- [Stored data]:

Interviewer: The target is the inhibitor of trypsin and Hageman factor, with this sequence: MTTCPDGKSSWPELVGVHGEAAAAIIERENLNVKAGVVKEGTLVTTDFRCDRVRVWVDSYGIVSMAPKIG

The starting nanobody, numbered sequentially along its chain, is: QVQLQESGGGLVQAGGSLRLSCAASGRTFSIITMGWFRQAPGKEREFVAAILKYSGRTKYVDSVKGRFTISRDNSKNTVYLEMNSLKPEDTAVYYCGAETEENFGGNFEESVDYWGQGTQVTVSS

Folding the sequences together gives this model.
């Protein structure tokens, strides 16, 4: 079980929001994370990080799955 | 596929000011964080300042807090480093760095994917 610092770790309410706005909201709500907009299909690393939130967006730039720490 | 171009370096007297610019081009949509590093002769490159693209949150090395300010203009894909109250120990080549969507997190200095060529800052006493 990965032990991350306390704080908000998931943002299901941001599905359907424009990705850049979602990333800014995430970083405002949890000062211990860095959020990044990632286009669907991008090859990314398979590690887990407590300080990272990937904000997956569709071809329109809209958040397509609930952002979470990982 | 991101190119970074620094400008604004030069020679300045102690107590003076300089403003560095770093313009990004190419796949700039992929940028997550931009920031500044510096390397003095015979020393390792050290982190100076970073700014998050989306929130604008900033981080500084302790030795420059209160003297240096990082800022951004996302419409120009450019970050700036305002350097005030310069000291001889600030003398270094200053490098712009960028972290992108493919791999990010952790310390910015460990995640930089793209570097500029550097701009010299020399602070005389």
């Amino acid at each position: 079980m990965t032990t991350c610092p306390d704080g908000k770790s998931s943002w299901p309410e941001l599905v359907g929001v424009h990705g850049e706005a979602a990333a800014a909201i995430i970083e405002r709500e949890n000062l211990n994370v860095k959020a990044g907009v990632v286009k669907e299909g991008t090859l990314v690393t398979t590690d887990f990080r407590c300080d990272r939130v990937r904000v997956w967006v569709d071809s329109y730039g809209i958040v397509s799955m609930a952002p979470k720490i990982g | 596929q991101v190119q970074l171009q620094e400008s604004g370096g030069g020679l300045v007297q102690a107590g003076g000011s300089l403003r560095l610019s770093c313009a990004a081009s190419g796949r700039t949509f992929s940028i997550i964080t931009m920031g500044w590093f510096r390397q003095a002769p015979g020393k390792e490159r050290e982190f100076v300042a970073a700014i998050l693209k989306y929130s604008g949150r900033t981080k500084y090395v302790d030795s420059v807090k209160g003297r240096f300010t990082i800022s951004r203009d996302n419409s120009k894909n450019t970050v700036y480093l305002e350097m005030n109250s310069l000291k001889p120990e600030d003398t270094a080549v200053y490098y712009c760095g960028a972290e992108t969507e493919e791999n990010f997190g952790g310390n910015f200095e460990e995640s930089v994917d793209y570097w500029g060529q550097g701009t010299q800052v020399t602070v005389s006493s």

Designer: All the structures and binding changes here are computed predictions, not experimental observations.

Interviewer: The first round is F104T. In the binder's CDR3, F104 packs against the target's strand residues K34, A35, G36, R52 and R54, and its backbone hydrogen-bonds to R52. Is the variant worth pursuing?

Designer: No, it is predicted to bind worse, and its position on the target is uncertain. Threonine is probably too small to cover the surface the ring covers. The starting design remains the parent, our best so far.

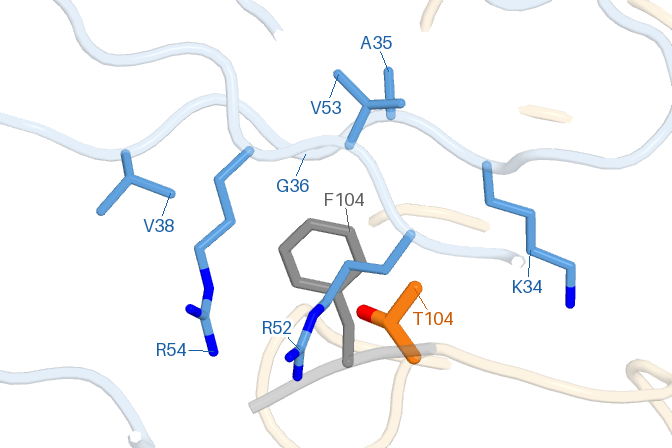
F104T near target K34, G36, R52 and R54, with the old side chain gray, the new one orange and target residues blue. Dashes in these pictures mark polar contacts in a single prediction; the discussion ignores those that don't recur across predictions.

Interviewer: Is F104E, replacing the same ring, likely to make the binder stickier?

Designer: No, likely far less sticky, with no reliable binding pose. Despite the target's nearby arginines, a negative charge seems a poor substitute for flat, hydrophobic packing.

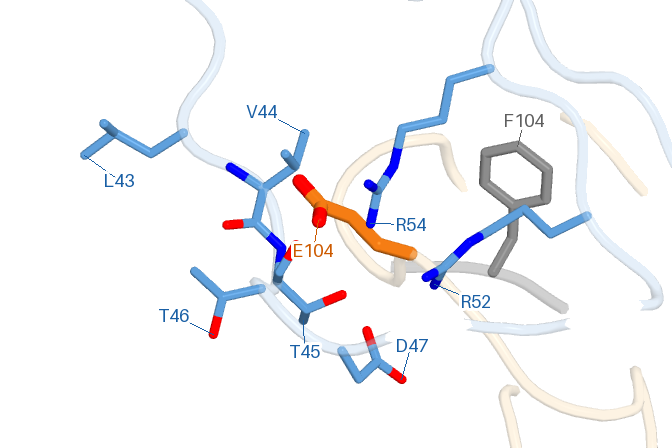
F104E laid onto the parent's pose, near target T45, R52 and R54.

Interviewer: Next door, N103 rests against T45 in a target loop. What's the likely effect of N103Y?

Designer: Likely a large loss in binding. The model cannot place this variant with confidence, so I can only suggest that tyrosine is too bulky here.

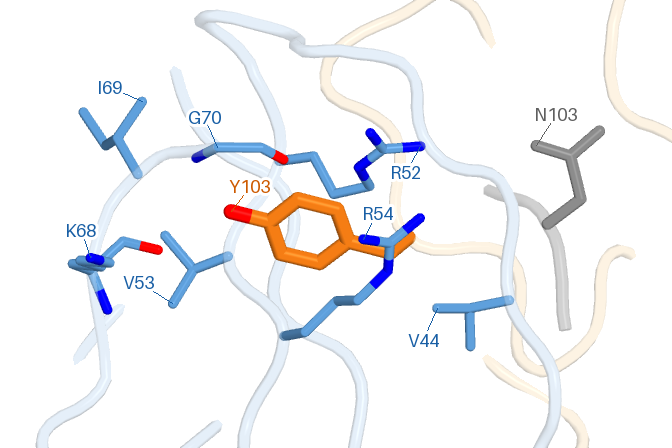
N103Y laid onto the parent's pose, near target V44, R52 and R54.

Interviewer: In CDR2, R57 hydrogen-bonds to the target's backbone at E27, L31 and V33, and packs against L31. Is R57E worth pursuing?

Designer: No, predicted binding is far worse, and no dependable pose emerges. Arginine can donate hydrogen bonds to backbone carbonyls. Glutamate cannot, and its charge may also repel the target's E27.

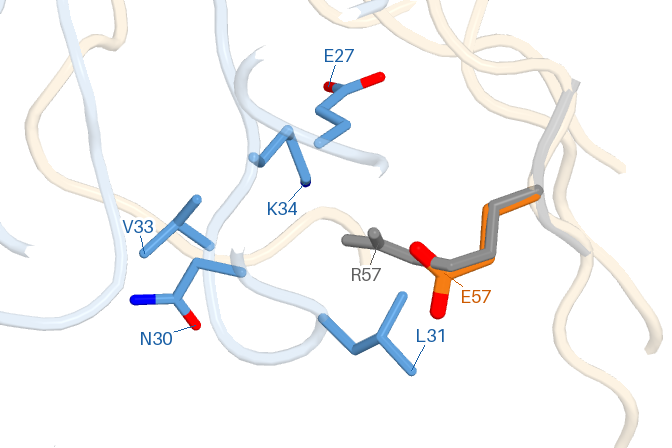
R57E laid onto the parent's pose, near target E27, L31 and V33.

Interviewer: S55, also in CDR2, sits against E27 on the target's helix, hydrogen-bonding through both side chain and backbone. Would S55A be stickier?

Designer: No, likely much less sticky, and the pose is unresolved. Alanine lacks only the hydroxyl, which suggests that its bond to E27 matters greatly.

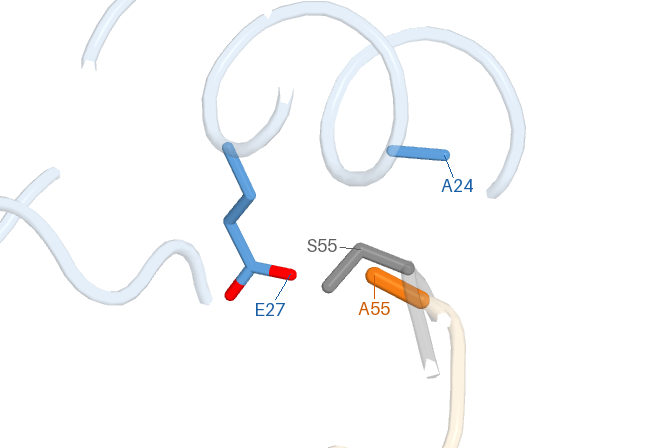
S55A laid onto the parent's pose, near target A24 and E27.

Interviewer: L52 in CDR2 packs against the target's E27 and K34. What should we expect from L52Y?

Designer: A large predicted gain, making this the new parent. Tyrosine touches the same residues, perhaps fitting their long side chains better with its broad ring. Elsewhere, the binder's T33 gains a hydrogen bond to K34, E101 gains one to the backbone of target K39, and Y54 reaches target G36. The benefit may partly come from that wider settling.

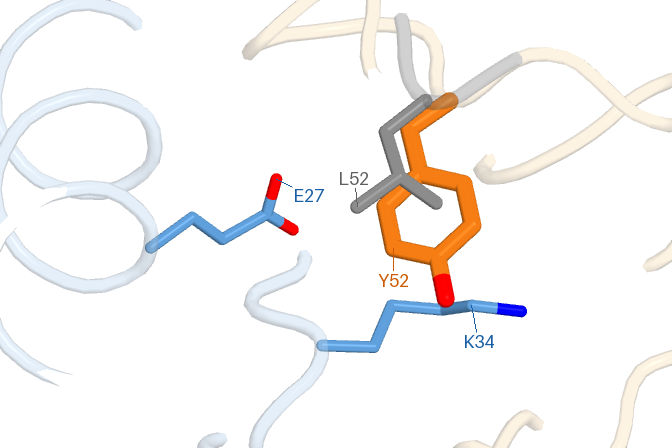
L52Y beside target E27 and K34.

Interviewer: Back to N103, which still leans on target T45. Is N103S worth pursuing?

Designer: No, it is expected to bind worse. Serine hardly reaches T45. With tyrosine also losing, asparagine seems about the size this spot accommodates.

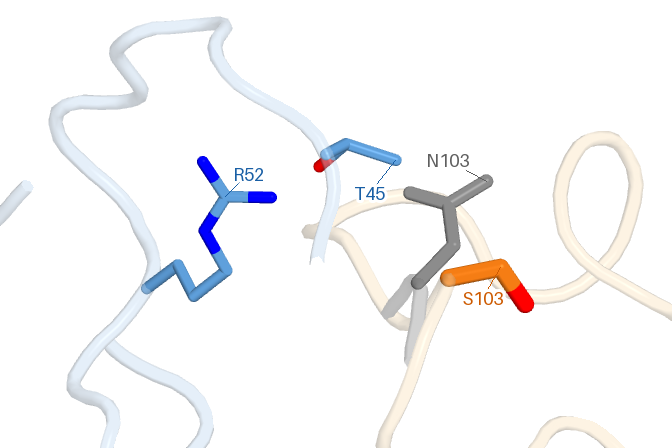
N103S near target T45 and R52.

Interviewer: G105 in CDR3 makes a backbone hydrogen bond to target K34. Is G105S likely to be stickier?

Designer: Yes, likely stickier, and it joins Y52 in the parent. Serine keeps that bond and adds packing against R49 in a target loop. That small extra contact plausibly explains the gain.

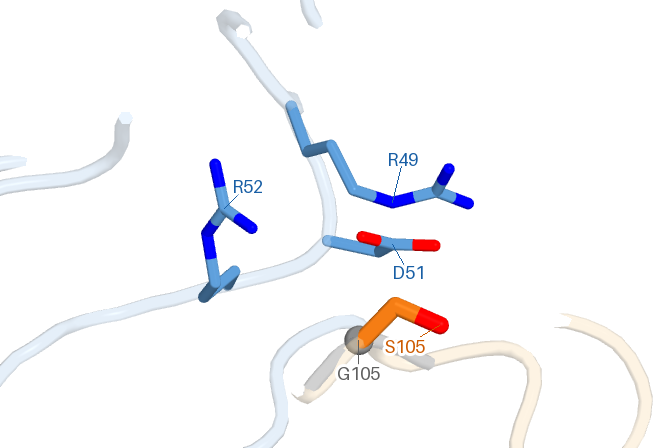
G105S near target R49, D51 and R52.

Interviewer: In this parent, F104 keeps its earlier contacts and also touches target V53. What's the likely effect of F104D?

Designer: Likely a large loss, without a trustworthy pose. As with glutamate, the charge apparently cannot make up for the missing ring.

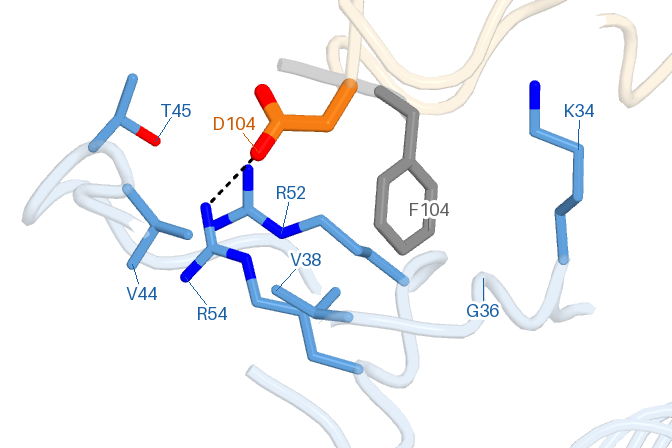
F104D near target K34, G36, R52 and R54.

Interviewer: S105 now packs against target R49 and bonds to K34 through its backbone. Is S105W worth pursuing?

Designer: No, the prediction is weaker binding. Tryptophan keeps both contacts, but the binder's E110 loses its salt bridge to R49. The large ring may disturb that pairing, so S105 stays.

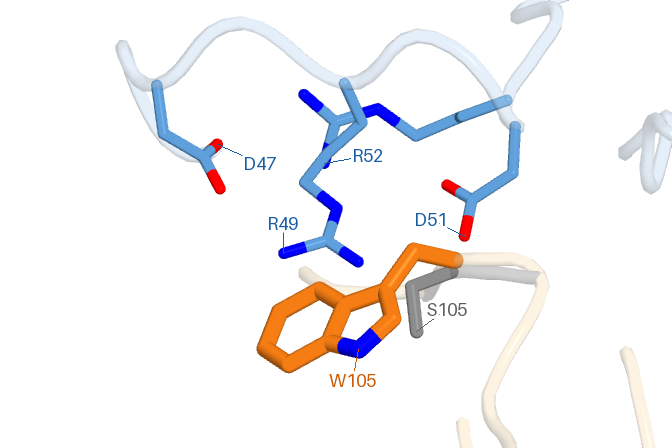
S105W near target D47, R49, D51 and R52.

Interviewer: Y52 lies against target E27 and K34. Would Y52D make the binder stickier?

- [Exercise details]: A word-for-word copy of the entries is needed, with no pictures in it.

- [Exercise answer]:
Interviewer: The target is the inhibitor of trypsin and Hageman factor, with this sequence: MTTCPDGKSSWPELVGVHGEAAAAIIERENLNVKAGVVKEGTLVTTDFRCDRVRVWVDSYGIVSMAPKIG

The starting nanobody, numbered sequentially along its chain, is: QVQLQESGGGLVQAGGSLRLSCAASGRTFSIITMGWFRQAPGKEREFVAAILKYSGRTKYVDSVKGRFTISRDNSKNTVYLEMNSLKPEDTAVYYCGAETEENFGGNFEESVDYWGQGTQVTVSS

Folding the sequences together gives this model.
């Protein structure tokens, strides 16, 4: 079980929001994370990080799955 | 596929000011964080300042807090480093760095994917 610092770790309410706005909201709500907009299909690393939130967006730039720490 | 171009370096007297610019081009949509590093002769490159693209949150090395300010203009894909109250120990080549969507997190200095060529800052006493 990965032990991350306390704080908000998931943002299901941001599905359907424009990705850049979602990333800014995430970083405002949890000062211990860095959020990044990632286009669907991008090859990314398979590690887990407590300080990272990937904000997956569709071809329109809209958040397509609930952002979470990982 | 991101190119970074620094400008604004030069020679300045102690107590003076300089403003560095770093313009990004190419796949700039992929940028997550931009920031500044510096390397003095015979020393390792050290982190100076970073700014998050989306929130604008900033981080500084302790030795420059209160003297240096990082800022951004996302419409120009450019970050700036305002350097005030310069000291001889600030003398270094200053490098712009960028972290992108493919791999990010952790310390910015460990995640930089793209570097500029550097701009010299020399602070005389």
């Amino acid at each position: 079980m990965t032990t991350c610092p306390d704080g908000k770790s998931s943002w299901p309410e941001l599905v359907g929001v424009h990705g850049e706005a979602a990333a800014a909201i995430i970083e405002r709500e949890n000062l211990n994370v860095k959020a990044g907009v990632v286009k669907e299909g991008t090859l990314v690393t398979t590690d887990f990080r407590c300080d990272r939130v990937r904000v997956w967006v569709d071809s329109y730039g809209i958040v397509s799955m609930a952002p979470k720490i990982g | 596929q991101v190119q970074l171009q620094e400008s604004g370096g030069g020679l300045v007297q102690a107590g003076g000011s300089l403003r560095l610019s770093c313009a990004a081009s190419g796949r700039t949509f992929s940028i997550i964080t931009m920031g500044w590093f510096r390397q003095a002769p015979g020393k390792e490159r050290e982190f100076v300042a970073a700014i998050l693209k989306y929130s604008g949150r900033t981080k500084y090395v302790d030795s420059v807090k209160g003297r240096f300010t990082i800022s951004r203009d996302n419409s120009k894909n450019t970050v700036y480093l305002e350097m005030n109250s310069l000291k001889p120990e600030d003398t270094a080549v200053y490098y712009c760095g960028a972290e992108t969507e493919e791999n990010f997190g952790g310390n910015f200095e460990e995640s930089v994917d793209y570097w500029g060529q550097g701009t010299q800052v020399t602070v005389s006493s």

Designer: All the structures and binding changes here are computed predictions, not experimental observations.

Interviewer: The first round is F104T. In the binder's CDR3, F104 packs against the target's strand residues K34, A35, G36, R52 and R54, and its backbone hydrogen-bonds to R52. Is the variant worth pursuing?

Designer: No, it is predicted to bind worse, and its position on the target is uncertain. Threonine is probably too small to cover the surface the ring covers. The starting design remains the parent, our best so far.

F104T near target K34, G36, R52 and R54, with the old side chain gray, the new one orange and target residues blue. Dashes in these pictures mark polar contacts in a single prediction; the discussion ignores those that don't recur across predictions.

Interviewer: Is F104E, replacing the same ring, likely to make the binder stickier?

Designer: No, likely far less sticky, with no reliable binding pose. Despite the target's nearby arginines, a negative charge seems a poor substitute for flat, hydrophobic packing.

F104E laid onto the parent's pose, near target T45, R52 and R54.

Interviewer: Next door, N103 rests against T45 in a target loop. What's the likely effect of N103Y?

Designer: Likely a large loss in binding. The model cannot place this variant with confidence, so I can only suggest that tyrosine is too bulky here.

N103Y laid onto the parent's pose, near target V44, R52 and R54.

Interviewer: In CDR2, R57 hydrogen-bonds to the target's backbone at E27, L31 and V33, and packs against L31. Is R57E worth pursuing?

Designer: No, predicted binding is far worse, and no dependable pose emerges. Arginine can donate hydrogen bonds to backbone carbonyls. Glutamate cannot, and its charge may also repel the target's E27.

R57E laid onto the parent's pose, near target E27, L31 and V33.

Interviewer: S55, also in CDR2, sits against E27 on the target's helix, hydrogen-bonding through both side chain and backbone. Would S55A be stickier?

Designer: No, likely much less sticky, and the pose is unresolved. Alanine lacks only the hydroxyl, which suggests that its bond to E27 matters greatly.

S55A laid onto the parent's pose, near target A24 and E27.

Interviewer: L52 in CDR2 packs against the target's E27 and K34. What should we expect from L52Y?

Designer: A large predicted gain, making this the new parent. Tyrosine touches the same residues, perhaps fitting their long side chains better with its broad ring. Elsewhere, the binder's T33 gains a hydrogen bond to K34, E101 gains one to the backbone of target K39, and Y54 reaches target G36. The benefit may partly come from that wider settling.

L52Y beside target E27 and K34.

Interviewer: Back to N103, which still leans on target T45. Is N103S worth pursuing?

Designer: No, it is expected to bind worse. Serine hardly reaches T45. With tyrosine also losing, asparagine seems about the size this spot accommodates.

N103S near target T45 and R52.

Interviewer: G105 in CDR3 makes a backbone hydrogen bond to target K34. Is G105S likely to be stickier?

Designer: Yes, likely stickier, and it joins Y52 in the parent. Serine keeps that bond and adds packing against R49 in a target loop. That small extra contact plausibly explains the gain.

G105S near target R49, D51 and R52.

Interviewer: In this parent, F104 keeps its earlier contacts and also touches target V53. What's the likely effect of F104D?

Designer: Likely a large loss, without a trustworthy pose. As with glutamate, the charge apparently cannot make up for the missing ring.

F104D near target K34, G36, R52 and R54.

Interviewer: S105 now packs against target R49 and bonds to K34 through its backbone. Is S105W worth pursuing?

Designer: No, the prediction is weaker binding. Tryptophan keeps both contacts, but the binder's E110 loses its salt bridge to R49. The large ring may disturb that pairing, so S105 stays.

S105W near target D47, R49, D51 and R52.

Interviewer: Y52 lies against target E27 and K34. Would Y52D make the binder stickier?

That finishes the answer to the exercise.